We stop in an area with benches to rest and lo and behold, there she is, hugely pregnant and rooting through the trash. And me with only a quarter of a hot dog left. I lure her over but don’t try to slip lead her. I throw some cordovas at Carissa. Please, I'll sit with her you go get meat. Meat. I don’t care what, any. Just get us enough meat that I can bribe her once I get a lead on her. She’s probably going to go batshit when I get the lead on her and raw meat might keep her quieter. Carissa takes off into the maze that is Granada’s Mercado Central in search of raw meat. I sit with the dog. For a while she stays with me, then she wanders off. I follow her and lose her around a corner, under one stall in the midst of a billion. Fuck.

Poor Carissa is waiting where she left me, 2 lbs of beef in her hand.

For the rest of the day it’s hide and seek. We see her, get close, and then she’s off again, around a corner, under a bench, gone.

I am killing poor Carissa who is not used to walking for hours in this heat, through the fragrance of the meat market, stuck with the woman who always forgets to eat. She’s exhausted and her blood sugar is about to give out. The girl is a serious trooper but this is a little much to ask on day one from her. Particularly as we're also doing clinic duty on the dogs in care twice a day.

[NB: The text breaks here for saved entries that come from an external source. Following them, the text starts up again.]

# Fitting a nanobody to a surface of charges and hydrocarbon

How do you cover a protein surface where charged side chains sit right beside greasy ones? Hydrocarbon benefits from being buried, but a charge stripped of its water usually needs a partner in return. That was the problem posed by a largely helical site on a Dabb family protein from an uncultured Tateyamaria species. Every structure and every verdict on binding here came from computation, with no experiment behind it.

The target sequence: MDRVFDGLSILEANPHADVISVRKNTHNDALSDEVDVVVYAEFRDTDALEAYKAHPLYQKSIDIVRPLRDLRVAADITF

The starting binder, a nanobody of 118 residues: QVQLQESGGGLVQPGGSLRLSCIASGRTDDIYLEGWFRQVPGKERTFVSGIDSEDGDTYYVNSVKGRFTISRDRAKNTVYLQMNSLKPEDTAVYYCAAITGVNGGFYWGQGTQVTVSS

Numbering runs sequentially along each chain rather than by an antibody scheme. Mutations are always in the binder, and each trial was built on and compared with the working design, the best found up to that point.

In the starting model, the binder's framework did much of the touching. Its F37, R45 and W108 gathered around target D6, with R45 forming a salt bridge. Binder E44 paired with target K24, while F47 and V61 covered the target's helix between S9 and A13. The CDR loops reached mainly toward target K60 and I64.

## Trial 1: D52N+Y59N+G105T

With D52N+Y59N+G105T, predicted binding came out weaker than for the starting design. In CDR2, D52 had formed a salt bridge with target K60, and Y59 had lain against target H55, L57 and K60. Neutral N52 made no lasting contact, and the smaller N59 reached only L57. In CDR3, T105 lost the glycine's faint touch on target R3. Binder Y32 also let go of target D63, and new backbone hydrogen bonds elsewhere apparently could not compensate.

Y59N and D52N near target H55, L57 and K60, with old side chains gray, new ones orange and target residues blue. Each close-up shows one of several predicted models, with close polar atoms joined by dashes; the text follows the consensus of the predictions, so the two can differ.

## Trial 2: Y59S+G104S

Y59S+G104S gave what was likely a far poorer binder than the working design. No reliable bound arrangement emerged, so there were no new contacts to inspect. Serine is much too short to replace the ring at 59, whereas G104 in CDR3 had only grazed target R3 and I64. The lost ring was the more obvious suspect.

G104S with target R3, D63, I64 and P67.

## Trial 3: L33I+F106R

We decide to call it a day. Right as we’re walking towards a cafĂ©, there’s Preggers. She appears out of nowhere from around a corner. We take off in her direction. I throw some beef at her. She comes over. I give her more, she relaxes and eats. I slip the lead over her head. She tenses for a second. More beef. She relaxes. Slowly we lead her through the market, towards the street.

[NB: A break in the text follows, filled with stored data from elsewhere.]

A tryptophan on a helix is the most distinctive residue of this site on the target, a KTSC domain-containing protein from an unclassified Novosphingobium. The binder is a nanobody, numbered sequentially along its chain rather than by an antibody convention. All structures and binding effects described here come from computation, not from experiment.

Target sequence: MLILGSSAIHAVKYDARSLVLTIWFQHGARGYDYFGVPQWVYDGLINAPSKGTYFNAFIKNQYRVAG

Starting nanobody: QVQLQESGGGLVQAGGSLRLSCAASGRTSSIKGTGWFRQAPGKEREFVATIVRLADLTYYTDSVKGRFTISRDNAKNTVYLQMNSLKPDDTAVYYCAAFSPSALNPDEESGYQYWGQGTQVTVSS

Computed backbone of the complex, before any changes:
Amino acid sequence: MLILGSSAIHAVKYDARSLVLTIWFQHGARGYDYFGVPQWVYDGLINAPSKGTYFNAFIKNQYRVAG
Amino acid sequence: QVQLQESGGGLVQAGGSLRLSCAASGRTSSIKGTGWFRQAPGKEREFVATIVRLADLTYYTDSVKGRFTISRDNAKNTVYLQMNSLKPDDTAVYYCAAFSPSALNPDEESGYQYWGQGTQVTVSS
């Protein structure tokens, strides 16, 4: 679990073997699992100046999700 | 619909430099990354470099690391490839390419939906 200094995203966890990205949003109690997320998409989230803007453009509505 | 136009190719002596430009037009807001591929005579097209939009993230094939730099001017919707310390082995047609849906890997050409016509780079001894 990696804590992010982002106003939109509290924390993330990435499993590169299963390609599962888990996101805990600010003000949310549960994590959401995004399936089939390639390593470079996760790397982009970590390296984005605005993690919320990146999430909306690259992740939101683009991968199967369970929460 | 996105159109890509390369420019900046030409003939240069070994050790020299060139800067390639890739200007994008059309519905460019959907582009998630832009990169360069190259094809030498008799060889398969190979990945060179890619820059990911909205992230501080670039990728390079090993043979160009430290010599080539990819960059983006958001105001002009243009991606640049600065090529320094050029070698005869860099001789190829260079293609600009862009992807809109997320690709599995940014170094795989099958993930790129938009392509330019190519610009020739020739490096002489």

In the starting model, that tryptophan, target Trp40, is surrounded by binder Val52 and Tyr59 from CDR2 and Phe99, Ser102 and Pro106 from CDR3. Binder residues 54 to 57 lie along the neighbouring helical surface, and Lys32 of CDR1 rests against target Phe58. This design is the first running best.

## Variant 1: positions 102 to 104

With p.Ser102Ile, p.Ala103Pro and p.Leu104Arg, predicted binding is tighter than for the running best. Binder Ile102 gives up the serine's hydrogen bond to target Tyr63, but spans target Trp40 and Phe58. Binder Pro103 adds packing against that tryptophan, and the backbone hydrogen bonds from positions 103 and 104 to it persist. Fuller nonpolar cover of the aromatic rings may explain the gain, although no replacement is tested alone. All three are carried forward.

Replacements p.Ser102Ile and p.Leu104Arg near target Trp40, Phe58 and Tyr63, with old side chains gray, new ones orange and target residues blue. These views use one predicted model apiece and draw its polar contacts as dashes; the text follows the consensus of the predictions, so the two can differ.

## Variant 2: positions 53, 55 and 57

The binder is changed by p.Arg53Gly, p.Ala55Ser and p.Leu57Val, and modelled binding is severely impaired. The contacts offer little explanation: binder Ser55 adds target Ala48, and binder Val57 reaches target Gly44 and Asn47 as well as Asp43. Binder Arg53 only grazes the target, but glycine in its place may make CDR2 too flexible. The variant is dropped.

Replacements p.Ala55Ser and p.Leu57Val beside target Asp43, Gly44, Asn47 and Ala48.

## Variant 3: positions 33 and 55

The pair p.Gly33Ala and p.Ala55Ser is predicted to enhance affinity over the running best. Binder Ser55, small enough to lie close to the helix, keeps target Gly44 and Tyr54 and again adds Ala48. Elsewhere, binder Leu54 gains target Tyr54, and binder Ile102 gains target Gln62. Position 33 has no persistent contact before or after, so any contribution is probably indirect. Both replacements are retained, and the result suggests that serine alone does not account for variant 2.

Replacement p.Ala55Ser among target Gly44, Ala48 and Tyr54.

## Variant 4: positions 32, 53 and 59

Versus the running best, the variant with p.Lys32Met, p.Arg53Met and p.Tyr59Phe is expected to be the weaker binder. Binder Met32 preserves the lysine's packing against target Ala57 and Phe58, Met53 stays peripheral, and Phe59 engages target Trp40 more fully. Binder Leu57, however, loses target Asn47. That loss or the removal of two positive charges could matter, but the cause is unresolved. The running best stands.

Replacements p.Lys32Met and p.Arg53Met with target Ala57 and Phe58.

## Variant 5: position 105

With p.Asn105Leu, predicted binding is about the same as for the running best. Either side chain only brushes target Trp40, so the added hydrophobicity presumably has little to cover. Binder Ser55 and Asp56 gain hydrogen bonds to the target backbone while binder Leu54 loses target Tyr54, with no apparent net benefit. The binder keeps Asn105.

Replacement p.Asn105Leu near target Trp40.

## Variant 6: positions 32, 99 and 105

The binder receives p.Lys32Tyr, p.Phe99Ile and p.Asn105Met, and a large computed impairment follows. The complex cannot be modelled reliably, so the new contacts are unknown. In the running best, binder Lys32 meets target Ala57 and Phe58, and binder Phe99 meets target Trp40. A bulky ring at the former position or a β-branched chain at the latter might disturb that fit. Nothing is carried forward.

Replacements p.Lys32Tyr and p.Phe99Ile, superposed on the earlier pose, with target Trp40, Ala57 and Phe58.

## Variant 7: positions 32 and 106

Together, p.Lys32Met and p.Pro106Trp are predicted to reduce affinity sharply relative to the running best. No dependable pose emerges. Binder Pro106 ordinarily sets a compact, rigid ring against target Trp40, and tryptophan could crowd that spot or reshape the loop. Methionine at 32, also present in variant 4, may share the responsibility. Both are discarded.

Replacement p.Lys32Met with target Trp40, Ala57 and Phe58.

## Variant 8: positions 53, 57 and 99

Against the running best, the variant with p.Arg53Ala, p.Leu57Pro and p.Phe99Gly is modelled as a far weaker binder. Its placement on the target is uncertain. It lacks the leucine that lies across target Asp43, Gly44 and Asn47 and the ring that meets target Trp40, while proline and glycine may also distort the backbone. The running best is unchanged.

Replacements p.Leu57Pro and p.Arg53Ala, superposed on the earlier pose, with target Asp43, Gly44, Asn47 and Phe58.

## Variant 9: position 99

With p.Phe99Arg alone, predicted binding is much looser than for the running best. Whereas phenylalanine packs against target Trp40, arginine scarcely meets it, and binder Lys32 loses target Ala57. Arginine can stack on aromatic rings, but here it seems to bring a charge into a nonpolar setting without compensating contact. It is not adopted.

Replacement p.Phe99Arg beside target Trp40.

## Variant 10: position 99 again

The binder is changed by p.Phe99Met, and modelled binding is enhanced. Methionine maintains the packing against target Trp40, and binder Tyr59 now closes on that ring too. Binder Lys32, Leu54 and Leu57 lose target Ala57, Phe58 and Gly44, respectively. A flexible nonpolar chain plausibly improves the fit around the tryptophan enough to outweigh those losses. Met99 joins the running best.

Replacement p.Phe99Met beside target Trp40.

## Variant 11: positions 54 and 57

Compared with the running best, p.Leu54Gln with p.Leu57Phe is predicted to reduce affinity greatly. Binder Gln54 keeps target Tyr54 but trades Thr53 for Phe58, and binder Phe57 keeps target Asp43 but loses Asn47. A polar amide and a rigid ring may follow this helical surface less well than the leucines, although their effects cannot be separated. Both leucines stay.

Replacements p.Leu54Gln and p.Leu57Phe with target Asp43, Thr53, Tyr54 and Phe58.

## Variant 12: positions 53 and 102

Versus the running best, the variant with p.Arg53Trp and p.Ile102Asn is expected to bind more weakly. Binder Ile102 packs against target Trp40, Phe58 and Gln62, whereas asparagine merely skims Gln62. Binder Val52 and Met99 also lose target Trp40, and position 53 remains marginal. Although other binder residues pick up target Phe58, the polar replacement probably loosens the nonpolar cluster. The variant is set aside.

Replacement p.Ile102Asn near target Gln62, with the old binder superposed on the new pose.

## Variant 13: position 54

Occasionally one of the vendors will ask us what we’re doing. Carissa, who speaks Spanish, explains. Instead of the usual amusement I expect everyone’s reaction is the same: Oh good, how nice, God bless you.

She is no one’s dog, no one feeds her or calls her theirs but they don’t want to see her die in childbirth in front of them.

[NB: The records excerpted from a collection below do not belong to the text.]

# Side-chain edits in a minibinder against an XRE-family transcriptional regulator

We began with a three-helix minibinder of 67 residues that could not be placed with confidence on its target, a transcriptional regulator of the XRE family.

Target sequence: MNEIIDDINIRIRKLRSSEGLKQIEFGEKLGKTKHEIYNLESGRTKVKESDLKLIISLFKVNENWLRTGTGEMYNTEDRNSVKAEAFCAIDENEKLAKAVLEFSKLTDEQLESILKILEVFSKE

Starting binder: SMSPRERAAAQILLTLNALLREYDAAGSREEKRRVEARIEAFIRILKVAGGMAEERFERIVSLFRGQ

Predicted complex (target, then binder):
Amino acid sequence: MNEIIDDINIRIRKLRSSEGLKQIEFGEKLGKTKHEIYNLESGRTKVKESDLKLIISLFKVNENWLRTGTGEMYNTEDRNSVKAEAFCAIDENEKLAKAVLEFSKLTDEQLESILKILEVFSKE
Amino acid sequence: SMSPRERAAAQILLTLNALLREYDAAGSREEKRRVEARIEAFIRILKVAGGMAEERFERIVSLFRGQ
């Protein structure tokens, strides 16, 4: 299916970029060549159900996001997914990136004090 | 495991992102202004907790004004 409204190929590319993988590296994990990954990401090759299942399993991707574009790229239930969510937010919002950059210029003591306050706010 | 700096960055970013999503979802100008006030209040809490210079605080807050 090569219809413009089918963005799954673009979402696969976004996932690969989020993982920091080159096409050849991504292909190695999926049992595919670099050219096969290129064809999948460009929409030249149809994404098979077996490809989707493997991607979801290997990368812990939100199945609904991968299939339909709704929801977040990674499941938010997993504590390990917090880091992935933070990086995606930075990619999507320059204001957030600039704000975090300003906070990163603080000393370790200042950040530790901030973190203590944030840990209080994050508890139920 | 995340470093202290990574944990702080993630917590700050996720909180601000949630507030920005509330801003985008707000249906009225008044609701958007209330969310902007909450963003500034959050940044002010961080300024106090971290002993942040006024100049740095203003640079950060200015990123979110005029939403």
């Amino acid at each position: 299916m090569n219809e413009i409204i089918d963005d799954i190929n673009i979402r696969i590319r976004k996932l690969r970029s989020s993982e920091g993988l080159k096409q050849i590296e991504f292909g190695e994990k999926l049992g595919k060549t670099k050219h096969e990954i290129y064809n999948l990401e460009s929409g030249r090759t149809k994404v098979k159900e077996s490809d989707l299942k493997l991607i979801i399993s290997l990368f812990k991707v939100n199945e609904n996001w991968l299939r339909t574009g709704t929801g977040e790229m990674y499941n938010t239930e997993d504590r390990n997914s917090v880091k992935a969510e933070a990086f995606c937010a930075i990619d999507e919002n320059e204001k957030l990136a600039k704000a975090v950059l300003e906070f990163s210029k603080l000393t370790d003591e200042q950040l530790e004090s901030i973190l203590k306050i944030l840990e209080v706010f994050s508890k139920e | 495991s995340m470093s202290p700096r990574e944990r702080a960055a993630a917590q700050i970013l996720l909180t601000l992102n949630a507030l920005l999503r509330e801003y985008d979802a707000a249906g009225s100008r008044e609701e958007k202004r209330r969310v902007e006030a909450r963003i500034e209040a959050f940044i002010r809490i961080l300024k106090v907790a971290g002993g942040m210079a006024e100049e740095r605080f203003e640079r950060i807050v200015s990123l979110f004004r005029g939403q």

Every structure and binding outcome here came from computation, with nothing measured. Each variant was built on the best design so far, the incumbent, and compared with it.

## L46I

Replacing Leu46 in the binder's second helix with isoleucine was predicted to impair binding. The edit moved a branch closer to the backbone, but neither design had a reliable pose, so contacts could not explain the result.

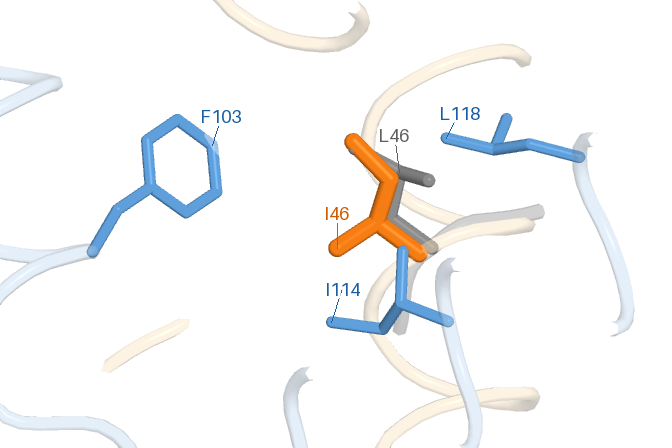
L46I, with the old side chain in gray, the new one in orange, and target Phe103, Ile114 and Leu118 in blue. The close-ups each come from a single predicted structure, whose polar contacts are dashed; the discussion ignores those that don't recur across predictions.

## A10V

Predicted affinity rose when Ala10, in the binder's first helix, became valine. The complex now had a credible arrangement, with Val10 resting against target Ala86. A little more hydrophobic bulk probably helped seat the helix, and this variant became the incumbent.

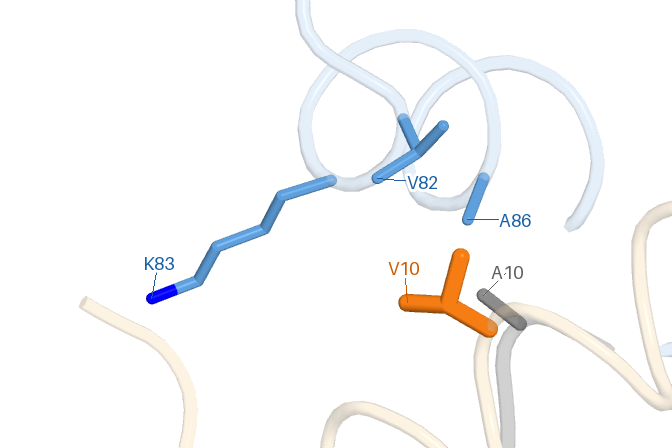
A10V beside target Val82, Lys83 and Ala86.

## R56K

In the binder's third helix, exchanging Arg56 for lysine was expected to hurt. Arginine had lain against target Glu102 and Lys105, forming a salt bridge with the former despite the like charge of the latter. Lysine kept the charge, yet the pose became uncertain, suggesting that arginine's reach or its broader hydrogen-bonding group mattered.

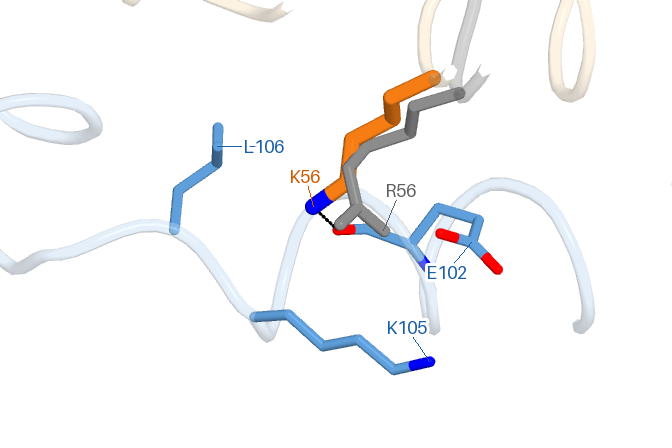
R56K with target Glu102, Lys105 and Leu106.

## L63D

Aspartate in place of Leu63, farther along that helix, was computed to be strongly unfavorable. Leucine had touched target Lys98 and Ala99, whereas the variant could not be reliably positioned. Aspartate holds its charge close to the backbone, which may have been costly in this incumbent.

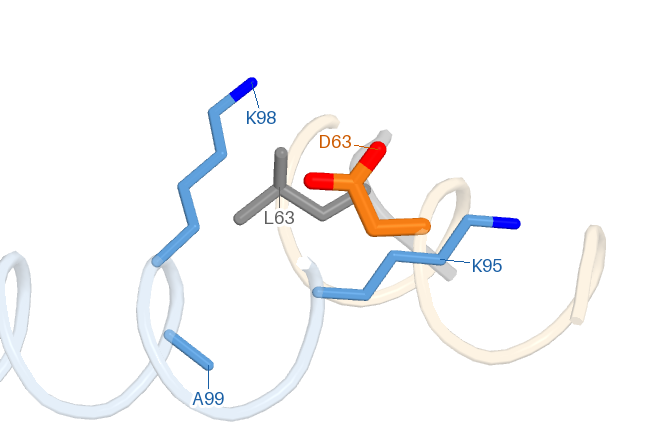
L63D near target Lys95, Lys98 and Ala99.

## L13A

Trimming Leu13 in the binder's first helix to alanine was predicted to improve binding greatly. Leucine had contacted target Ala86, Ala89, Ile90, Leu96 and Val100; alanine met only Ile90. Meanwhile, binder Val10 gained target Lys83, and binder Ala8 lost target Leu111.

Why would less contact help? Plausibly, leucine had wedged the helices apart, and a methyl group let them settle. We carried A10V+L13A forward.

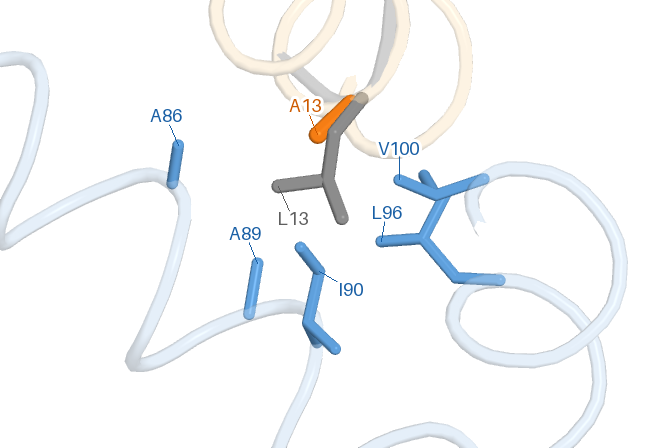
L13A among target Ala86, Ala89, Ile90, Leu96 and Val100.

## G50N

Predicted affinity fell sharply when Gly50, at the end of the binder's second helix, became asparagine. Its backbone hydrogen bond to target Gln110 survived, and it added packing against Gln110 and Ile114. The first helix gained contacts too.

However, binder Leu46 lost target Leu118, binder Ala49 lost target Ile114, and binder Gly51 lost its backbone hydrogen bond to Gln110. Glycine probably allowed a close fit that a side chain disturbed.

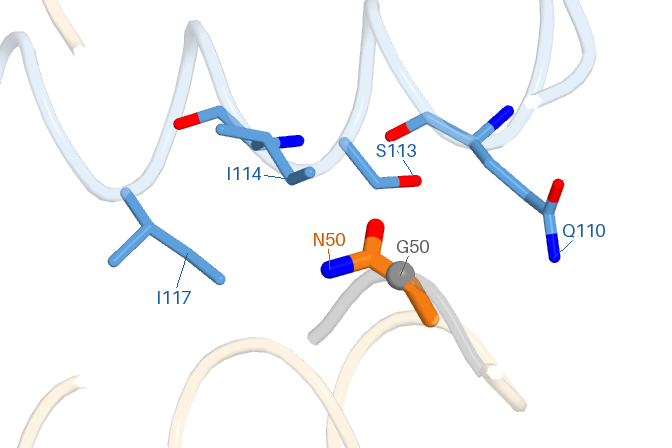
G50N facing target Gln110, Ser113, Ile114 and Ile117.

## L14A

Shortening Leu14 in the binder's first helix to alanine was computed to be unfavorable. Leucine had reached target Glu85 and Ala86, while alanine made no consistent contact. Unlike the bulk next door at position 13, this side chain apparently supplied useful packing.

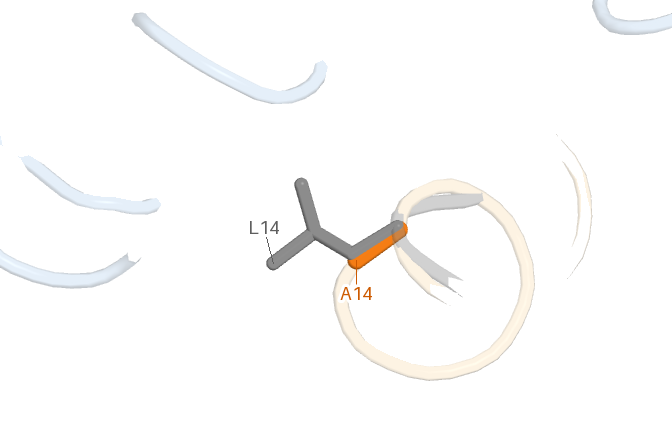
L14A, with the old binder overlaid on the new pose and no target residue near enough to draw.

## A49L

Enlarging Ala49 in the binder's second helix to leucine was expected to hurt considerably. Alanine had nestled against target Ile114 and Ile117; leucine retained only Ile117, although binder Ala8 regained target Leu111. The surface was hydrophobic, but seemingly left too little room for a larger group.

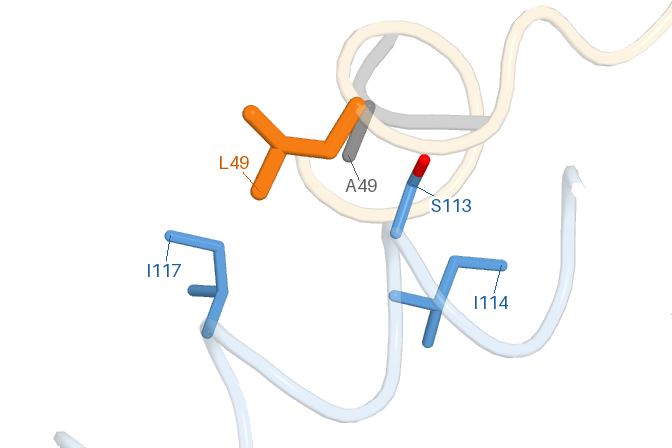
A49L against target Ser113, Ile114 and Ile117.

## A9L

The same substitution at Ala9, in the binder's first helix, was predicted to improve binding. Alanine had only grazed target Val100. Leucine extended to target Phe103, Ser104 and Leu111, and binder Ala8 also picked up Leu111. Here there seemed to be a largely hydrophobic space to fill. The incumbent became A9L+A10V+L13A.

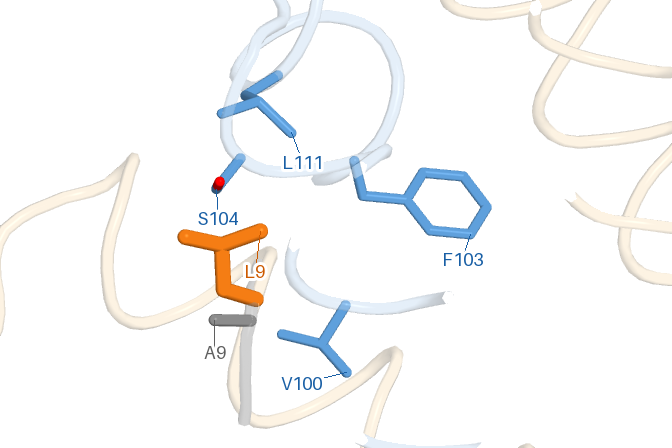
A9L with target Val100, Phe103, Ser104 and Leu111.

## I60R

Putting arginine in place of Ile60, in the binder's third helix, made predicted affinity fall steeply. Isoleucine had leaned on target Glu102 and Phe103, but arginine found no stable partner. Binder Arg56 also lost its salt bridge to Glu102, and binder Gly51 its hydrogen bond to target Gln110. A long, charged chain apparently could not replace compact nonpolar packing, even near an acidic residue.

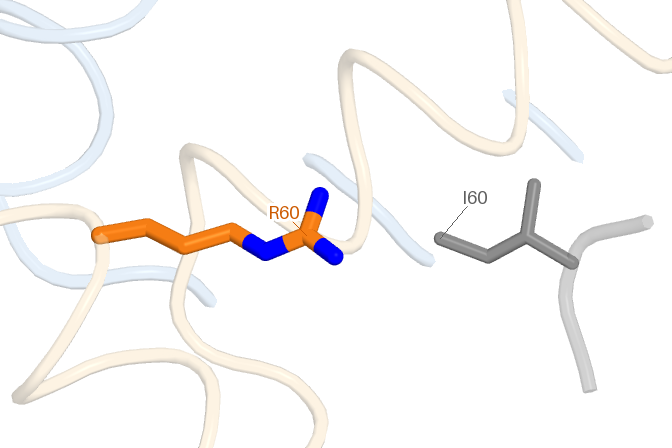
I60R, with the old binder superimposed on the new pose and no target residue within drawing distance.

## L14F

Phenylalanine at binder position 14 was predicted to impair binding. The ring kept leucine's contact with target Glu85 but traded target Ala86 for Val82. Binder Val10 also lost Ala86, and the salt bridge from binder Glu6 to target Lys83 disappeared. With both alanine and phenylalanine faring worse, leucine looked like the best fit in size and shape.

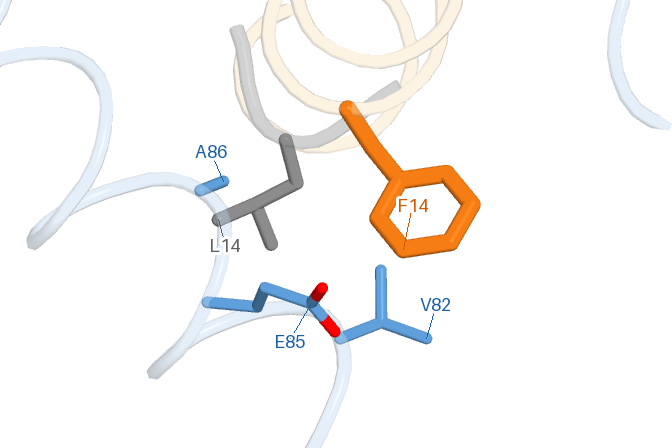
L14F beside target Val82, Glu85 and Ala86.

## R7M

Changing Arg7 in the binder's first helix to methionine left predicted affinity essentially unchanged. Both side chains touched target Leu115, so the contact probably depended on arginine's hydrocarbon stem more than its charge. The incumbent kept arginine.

Carissa runs recon as I lead the dog through the market.

By some miracle of shitty timing we find the only two blocks in Granada with no goddamn cabs on them. The dog is being incredibly good and sweet but I can tell she’s exhausted. Carissa manages to flag down a cab. In a miracle of a different kind the driver agrees to take her. No cab will take dogs. None. I'm going to pay out the ass for this kindness but I don't care.

I am trying to haul her enormously pregnant ass into the back of the cab when a horse driver passing stops, gets down, pushes me aside and lifts her into the cab. The stars are aligning for this dog. No one will help with the street dogs - no one.

Karen and Paul, an expatriate couple who have noticed her and tried several times to get her have volunteered their back house for her. We move her in. She has a bag sticking out of her ass - something she ate and can’t pass. I give her some mineral oil.

The next day I take a much deserved day off. She apparently is acting distressed and Donna and Heidi, another woman, take her to the vet in Managua. Very constipated, though she passed the bag, full of parasites but mostly okay. A goddamn miracle considering how she’s been living. She could go at any second , the vet tells them. Any time now.